Datasets:
license: mit
task_categories:
- text-classification
language:
- en
multilinguality:
- monolingual
annotations_creators:
- expert-generated
language_creators:
- found
source_datasets:
- extended
dataset_modality: text
tags:
- gaming
- annotations
- binary
- classification
- labels
- steam
- reviews
- steam-reviews
- BERT
- ROBERTA
- constructiveness
- constructivity
- sentiment-analysis
- nlp
pretty_name: 1.5K Steam Reviews Binary Labeled for Constructiveness
size_categories:
- 1K<n<10K
thumbnail: >-
https://i.ibb.co/Bnj0gw6/abullard1-steam-review-constructiveness-classifier-logo.png
dataset_size: 332 KB
dataset_info:
features:
- name: id
dtype: int32
- name: game
dtype: string
- name: review
dtype: string
- name: author_playtime_at_review
dtype: int32
- name: voted_up
dtype: bool
- name: votes_up
dtype: int32
- name: votes_funny
dtype: int32
- name: constructive
dtype: int32
1.5K Steam Reviews Binary Labeled for Constructiveness
Dataset Summary
This dataset contains 1,461 Steam reviews from 10 of the most reviewed games.
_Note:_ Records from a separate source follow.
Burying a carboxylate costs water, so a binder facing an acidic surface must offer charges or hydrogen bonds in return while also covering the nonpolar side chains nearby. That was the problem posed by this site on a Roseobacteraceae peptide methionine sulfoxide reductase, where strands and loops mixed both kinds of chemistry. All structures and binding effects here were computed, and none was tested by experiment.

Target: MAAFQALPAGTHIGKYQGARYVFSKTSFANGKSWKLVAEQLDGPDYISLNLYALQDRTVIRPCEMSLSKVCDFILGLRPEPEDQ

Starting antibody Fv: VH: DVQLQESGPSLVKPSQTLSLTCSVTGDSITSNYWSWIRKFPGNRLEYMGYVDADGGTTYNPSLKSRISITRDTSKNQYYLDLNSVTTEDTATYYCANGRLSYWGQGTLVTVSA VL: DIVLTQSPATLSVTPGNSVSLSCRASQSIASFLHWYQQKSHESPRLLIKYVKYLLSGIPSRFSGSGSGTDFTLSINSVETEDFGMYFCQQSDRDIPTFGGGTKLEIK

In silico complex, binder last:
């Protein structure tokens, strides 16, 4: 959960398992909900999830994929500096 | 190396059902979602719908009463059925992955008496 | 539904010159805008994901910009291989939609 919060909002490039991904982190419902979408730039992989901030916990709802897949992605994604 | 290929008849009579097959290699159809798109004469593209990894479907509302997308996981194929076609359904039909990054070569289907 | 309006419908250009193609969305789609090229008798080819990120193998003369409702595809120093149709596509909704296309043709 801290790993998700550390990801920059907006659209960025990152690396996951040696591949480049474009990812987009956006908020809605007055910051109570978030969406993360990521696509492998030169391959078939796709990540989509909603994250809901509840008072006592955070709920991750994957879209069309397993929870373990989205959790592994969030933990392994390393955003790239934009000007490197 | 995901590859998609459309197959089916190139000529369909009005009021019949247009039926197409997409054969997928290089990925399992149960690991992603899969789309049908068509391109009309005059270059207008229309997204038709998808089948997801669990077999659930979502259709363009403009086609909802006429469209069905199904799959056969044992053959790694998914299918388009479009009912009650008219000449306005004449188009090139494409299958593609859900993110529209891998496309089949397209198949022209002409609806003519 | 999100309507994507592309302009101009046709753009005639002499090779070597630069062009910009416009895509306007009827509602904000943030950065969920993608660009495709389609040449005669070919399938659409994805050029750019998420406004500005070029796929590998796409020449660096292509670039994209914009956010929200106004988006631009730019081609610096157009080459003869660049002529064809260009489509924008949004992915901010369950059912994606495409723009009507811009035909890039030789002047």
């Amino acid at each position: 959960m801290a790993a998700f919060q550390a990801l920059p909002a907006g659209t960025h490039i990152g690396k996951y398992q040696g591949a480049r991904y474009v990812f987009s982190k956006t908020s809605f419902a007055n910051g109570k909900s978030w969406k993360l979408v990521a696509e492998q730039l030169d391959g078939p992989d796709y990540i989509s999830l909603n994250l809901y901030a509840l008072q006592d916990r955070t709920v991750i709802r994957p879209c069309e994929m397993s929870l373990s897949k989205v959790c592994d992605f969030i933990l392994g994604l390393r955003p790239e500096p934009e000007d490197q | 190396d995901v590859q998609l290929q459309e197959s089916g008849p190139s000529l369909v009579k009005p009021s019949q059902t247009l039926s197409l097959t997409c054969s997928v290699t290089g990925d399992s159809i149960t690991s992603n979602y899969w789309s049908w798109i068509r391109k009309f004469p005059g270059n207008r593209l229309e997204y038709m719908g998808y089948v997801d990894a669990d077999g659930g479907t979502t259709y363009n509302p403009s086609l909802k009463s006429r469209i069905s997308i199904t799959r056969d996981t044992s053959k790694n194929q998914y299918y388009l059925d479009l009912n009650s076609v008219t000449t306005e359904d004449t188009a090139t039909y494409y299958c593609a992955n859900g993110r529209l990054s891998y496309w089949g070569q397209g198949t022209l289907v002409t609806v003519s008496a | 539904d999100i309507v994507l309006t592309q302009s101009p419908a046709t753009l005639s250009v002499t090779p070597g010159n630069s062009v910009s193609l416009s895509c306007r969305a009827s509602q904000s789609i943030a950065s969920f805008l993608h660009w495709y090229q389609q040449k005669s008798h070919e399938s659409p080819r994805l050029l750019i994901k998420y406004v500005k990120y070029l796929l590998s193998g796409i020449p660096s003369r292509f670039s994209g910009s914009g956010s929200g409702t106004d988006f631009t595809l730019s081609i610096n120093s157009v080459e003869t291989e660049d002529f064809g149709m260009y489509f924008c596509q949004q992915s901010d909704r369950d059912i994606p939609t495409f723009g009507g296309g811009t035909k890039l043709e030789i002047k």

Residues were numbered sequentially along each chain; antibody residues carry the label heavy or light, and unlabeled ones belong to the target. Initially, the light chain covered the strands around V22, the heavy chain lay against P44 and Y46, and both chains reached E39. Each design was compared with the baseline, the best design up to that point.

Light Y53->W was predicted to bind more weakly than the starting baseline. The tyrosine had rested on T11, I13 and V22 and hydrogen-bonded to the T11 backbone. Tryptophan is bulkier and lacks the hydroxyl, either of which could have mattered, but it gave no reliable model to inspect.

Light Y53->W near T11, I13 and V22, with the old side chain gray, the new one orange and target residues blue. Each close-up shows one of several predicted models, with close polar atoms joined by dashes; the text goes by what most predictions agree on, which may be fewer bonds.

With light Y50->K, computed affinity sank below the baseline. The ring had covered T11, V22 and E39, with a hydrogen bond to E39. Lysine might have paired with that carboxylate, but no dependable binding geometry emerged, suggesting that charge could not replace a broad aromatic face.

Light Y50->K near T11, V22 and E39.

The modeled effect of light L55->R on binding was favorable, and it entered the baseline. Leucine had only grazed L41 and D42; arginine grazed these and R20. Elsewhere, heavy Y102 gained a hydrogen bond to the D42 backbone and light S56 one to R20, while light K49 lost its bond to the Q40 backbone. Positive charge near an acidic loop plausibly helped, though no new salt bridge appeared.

Each game has about the same amount of reviews. Each review is annotated with a binary label indicating whether the review is constructive or not. The dataset is designed to support tasks related to text classification, particularly constructiveness detection tasks in the gaming domain.
The dataset is particularly useful for training models like BERT, and its' derivatives or any other NLP models aimed at classifying text.
Dataset Structure
The dataset contains the following columns:
- id: A unique identifier for each review.
- game: The name of the game being reviewed.
- review: The text of the Steam review.
- author_playtime_at_review: The number of hours the author had played the game at the time of writing the review.
- voted_up: Whether the user marked the review/the game as positive (True) or negative (False).
- votes_up: The number of upvotes the review received from other users.
- votes_funny: The number of "funny" votes the review received from other users.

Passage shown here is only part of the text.